Seed Grant Awardees & Project Descriptions:
Project Title: The Effects of Labor Relations Institutions and Generative AI on Job Attraction: An Inter-Industry Experiment
Project Team: John McCarthy, Global Labor and Work, Cornell ILR; Michael Maffie, Cornell Peter and Stephanie Nolan, School of Hotel Administration
Project Description: This project will examine how job seekers respond to expectations for generative AI (GenAI) communicated in job advertisements. Specifically, it asks whether organizational characteristics - such as union presence, labor-management partnerships, and strong cultures of employee voice and fairness - make prospective hires more receptive to roles that require GenAI use.
The project also investigates the mechanisms behind these reactions: do perceptions of voice, fairness, and job security explain how job seekers respond to GenAI expectations? And do these patterns shift across industries and roles that face different levels of automation risk?
By clarifying how labor relations institutions shape attitudes toward emerging technology, the study aims to help organizations develop more effective recruitment strategies in an AI-driven labor market.
Project Title: AI and Worker Voice Convening
Project Team: Zoe West, Worker Institute; Sanjay Pinto, Worker Institute fellow; Aiha Nguyen, Data & Society; Alexandra Mateescu, Data & Society; Virginia Doellgast, ILR School; Joy Ming, SUNY Buffalo
Project Description: This project will bring together researchers, labor advocates, and practitioners to examine how artificial intelligence (AI) is reshaping work across sectors and to share the strategies that workers, unions and advocates are using to assert worker voice in AI governance.

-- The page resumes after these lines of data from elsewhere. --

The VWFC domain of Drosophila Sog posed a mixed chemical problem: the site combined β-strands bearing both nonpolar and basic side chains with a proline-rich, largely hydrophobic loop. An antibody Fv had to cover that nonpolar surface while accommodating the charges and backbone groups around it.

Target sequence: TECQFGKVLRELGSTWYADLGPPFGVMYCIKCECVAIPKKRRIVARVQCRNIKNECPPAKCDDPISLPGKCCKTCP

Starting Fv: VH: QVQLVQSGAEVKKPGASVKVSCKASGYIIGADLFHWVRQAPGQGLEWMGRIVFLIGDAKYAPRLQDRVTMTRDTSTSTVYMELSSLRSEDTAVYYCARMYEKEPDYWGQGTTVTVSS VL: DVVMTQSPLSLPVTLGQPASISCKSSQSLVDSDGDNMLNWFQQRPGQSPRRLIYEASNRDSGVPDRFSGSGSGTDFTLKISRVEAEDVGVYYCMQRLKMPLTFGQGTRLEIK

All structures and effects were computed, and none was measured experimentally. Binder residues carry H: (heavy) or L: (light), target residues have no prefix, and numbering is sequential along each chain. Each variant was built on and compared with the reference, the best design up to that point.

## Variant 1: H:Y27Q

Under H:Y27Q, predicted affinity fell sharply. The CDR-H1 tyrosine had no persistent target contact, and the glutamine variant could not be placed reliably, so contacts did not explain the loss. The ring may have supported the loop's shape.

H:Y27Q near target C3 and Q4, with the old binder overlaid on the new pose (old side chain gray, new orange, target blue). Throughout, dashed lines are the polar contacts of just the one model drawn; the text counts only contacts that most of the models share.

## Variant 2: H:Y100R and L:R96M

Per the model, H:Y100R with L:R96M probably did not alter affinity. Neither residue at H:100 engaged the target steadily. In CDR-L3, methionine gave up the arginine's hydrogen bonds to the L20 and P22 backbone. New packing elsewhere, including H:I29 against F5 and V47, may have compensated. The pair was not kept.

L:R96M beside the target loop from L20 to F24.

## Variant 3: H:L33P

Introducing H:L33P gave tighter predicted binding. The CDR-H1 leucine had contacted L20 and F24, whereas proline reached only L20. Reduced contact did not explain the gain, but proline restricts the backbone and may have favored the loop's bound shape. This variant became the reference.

While AI is often promoted as improving efficiency and decision-making, its impacts on job quality, worker voice, and employment conditions raise important concerns. This convening will foster cross-sector dialogue on organizing, bargaining and policy strategies that protect workers' interests, particularly in industries facing funding pressures and workforce shortages. By centering worker perspectives in conversations about AI governance, the convening aims to advance equitable, democratic, and worker-informed approaches to AI implementation.
Project Title: The Role of Creativity Biases in Shaping Human-AI Collaboration and Creativity at Work
Project Team: Dr. Brian Lucas, Organizational Behavior, Cornell ILR; Rene Kizilcec, Information Science, Cornell Bowers CIS
Project Description: This project explores how AI tools, such as ChatGPT, can transform creative work processes. While generative AI can enhance individual creativity, research suggests it may also reduce idea diversity across groups.
This project investigates how well‑documented creativity and decision-making biases influence how workers engage with AI during idea generation. Through a series of experiments, we will test whether these biases persist in AI‑assisted contexts and whether AI systems can be designed to mitigate them. By identifying how psychological biases shape human-AI collaboration, this research aims to inform the development of AI tools that promote both individual creativity and collective diversity of ideas in the workplace.
Julie Greco is the director of communications for the ILR School.